- [Task description] In the records below, begin at the line containing "A phenylalanine on" and end at the line containing "Computed backbone of"; quote every line in that span exactly, including both boundary lines, and no others.

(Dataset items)
*** Begin section ***

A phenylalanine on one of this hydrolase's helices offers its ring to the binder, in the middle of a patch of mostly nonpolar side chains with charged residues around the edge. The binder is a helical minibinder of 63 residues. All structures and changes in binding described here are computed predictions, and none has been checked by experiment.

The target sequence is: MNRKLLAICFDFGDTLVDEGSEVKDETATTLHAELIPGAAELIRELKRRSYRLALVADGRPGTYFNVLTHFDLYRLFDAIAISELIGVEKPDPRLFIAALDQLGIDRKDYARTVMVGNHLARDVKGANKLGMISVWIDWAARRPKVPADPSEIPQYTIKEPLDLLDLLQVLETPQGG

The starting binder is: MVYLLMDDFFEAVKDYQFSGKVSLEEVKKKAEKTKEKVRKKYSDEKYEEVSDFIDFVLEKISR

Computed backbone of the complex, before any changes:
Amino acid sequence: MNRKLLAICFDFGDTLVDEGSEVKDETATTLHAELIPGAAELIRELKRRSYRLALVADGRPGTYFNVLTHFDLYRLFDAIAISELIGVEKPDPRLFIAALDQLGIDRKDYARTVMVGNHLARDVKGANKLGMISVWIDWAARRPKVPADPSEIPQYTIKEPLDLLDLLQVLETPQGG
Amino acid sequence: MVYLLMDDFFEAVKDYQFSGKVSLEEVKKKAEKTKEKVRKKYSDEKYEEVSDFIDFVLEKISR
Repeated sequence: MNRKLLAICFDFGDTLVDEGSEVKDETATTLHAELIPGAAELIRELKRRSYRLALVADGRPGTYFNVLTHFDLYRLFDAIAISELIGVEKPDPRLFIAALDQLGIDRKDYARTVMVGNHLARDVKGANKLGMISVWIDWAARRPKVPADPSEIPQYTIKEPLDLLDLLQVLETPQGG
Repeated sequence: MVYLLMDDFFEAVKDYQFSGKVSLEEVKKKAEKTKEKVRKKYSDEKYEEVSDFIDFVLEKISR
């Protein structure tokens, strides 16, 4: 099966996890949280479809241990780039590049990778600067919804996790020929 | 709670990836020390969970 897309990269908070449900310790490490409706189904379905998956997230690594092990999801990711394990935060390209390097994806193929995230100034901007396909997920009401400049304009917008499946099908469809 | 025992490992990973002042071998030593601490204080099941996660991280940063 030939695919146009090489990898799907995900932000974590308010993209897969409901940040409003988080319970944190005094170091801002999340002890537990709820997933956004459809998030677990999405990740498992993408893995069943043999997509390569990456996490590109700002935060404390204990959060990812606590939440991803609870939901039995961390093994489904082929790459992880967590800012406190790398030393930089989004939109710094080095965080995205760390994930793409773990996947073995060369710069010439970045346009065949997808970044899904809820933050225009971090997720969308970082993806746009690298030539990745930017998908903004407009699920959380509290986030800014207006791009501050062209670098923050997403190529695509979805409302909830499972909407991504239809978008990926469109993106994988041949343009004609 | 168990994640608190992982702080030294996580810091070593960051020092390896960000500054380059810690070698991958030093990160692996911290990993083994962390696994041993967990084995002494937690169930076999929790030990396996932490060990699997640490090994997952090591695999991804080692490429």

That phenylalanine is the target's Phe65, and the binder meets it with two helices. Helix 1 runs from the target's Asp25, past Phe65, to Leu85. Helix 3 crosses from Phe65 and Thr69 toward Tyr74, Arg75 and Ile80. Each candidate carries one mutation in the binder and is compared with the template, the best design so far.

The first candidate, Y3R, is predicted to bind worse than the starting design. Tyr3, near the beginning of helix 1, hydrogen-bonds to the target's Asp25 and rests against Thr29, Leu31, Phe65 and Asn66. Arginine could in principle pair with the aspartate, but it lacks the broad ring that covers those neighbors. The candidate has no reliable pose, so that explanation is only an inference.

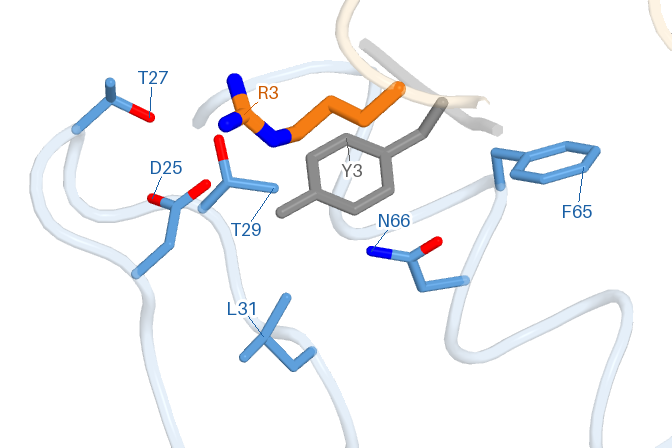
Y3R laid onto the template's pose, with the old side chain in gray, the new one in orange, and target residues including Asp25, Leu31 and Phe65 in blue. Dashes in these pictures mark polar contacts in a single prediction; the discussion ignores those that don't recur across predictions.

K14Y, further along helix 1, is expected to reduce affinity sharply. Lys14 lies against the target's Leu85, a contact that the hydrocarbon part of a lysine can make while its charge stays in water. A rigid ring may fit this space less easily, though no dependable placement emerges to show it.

*** End section ***
*** Begin section ***

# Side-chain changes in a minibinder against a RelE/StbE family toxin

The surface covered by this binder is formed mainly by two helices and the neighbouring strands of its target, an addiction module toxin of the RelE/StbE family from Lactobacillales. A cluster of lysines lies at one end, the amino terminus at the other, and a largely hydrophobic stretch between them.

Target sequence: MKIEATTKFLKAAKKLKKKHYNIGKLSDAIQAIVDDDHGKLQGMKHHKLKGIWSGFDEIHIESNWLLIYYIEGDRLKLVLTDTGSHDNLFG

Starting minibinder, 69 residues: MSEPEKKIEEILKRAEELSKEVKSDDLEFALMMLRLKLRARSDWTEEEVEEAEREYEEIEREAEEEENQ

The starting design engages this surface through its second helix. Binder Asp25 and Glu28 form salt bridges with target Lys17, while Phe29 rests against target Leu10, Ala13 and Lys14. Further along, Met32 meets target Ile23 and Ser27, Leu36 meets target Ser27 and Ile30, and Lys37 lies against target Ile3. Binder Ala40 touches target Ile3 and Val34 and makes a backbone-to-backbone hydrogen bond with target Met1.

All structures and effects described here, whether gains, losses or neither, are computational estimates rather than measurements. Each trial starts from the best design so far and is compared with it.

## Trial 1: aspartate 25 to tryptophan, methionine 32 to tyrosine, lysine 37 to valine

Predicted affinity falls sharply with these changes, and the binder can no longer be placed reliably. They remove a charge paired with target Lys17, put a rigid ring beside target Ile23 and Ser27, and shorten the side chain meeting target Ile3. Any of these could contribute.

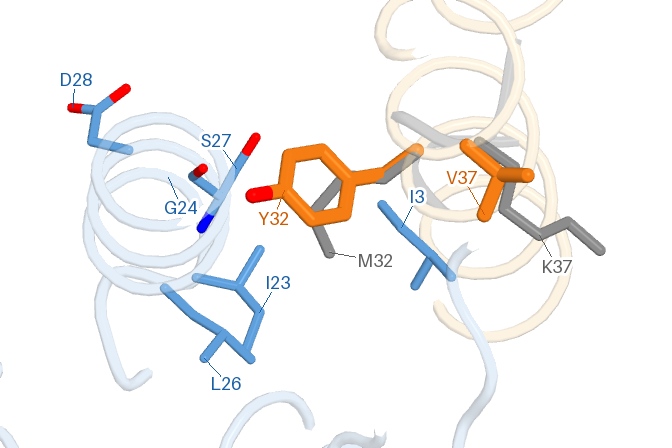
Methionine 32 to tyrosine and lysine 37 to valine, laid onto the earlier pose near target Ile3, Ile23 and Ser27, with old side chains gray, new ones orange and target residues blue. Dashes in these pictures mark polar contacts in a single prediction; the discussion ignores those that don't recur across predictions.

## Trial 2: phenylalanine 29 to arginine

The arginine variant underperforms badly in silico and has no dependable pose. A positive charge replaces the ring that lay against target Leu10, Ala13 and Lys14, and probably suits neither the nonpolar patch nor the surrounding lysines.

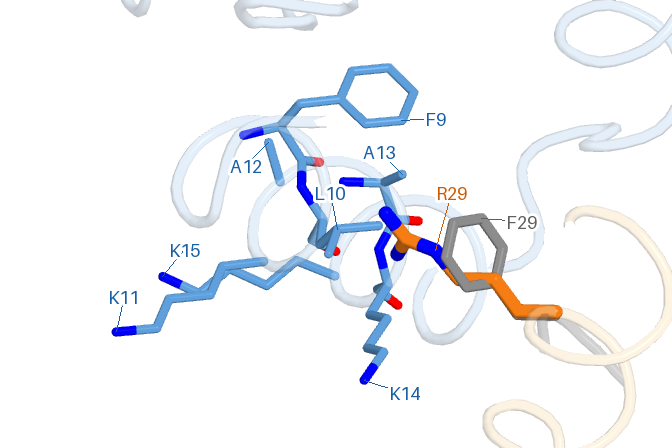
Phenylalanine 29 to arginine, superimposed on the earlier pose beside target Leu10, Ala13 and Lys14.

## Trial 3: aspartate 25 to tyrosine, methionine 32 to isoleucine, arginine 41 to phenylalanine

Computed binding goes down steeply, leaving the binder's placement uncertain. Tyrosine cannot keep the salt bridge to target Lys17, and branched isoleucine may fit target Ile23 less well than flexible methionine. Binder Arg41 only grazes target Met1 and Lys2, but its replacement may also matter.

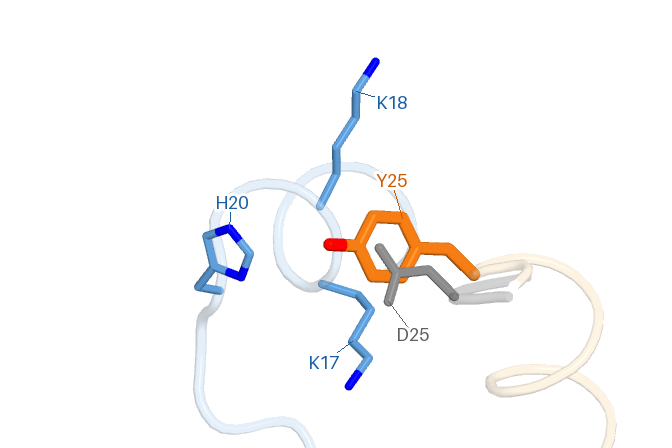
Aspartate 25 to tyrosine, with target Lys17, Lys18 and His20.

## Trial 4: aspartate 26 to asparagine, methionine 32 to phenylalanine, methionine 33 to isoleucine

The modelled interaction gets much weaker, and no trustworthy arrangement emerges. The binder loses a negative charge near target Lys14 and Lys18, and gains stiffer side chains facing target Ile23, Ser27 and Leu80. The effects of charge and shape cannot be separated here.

*** End section ***

- [Output]
A phenylalanine on one of this hydrolase's helices offers its ring to the binder, in the middle of a patch of mostly nonpolar side chains with charged residues around the edge. The binder is a helical minibinder of 63 residues. All structures and changes in binding described here are computed predictions, and none has been checked by experiment.

The target sequence is: MNRKLLAICFDFGDTLVDEGSEVKDETATTLHAELIPGAAELIRELKRRSYRLALVADGRPGTYFNVLTHFDLYRLFDAIAISELIGVEKPDPRLFIAALDQLGIDRKDYARTVMVGNHLARDVKGANKLGMISVWIDWAARRPKVPADPSEIPQYTIKEPLDLLDLLQVLETPQGG

The starting binder is: MVYLLMDDFFEAVKDYQFSGKVSLEEVKKKAEKTKEKVRKKYSDEKYEEVSDFIDFVLEKISR

Computed backbone of the complex, before any changes:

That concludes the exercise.